Entries shown START

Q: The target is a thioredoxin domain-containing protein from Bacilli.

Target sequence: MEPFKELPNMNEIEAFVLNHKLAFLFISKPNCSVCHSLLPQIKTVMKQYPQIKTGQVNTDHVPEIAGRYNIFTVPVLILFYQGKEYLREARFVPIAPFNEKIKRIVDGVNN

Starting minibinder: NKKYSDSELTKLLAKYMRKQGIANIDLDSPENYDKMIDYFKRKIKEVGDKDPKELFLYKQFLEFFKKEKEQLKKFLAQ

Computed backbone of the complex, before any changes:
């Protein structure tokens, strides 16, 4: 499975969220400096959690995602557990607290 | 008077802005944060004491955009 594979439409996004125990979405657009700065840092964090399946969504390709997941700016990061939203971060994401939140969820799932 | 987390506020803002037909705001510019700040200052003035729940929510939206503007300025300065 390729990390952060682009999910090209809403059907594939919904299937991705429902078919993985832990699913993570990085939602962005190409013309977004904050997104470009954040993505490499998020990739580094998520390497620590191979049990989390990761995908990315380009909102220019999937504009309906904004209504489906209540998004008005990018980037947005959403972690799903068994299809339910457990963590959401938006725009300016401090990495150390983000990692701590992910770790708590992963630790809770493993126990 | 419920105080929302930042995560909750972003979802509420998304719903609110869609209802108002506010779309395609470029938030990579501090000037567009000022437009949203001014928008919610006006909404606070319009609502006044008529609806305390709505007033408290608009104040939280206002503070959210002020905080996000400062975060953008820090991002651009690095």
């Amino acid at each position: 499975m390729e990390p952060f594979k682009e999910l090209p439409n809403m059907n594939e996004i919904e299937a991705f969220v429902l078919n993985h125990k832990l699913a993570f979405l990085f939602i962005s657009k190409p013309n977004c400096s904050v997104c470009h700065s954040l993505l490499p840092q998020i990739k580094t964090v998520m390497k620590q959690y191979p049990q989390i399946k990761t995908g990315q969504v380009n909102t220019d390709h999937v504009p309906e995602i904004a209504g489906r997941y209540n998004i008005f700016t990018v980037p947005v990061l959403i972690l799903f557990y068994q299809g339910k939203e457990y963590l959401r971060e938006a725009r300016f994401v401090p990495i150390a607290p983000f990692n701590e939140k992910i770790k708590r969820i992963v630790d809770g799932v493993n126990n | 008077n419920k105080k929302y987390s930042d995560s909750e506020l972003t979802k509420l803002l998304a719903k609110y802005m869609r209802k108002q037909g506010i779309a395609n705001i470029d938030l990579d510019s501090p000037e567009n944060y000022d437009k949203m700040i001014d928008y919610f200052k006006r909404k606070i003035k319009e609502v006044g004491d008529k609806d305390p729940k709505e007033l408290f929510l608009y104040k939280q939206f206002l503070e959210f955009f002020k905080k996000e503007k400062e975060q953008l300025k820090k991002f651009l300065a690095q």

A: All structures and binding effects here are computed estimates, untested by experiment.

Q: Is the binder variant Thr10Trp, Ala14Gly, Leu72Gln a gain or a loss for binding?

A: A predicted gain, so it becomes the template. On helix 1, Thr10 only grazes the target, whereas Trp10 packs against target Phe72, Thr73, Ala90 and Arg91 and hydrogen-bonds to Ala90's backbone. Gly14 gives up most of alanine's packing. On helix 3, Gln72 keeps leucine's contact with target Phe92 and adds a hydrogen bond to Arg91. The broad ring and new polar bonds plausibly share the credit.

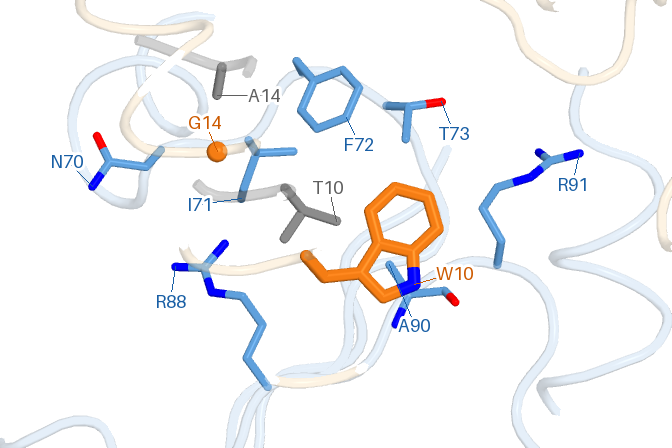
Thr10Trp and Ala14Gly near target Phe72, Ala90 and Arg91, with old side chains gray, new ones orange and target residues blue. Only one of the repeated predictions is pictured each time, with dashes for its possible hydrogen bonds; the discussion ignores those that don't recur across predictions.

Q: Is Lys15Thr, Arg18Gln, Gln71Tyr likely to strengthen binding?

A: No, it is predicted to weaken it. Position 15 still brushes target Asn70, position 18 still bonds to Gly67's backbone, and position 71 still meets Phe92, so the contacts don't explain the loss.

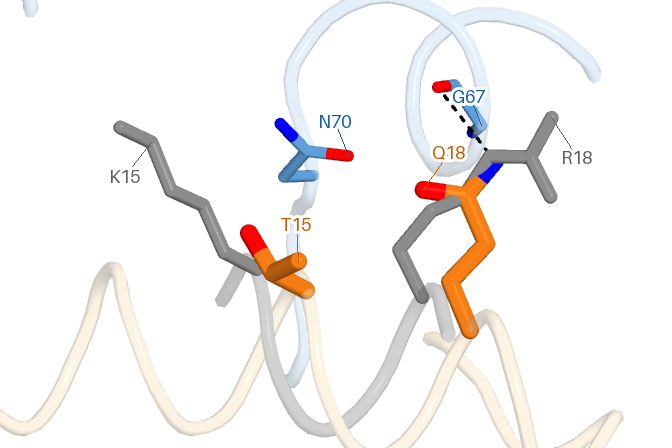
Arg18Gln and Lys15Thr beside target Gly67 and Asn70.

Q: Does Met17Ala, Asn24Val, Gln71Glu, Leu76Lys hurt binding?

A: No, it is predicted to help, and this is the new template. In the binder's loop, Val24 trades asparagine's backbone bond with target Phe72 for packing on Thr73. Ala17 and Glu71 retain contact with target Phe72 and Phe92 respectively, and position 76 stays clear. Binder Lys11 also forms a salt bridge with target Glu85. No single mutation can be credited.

Entries shown END

### About this task
Count the lines of the data that hold the string "loss", and give that number as the entire reply.

### Task output
2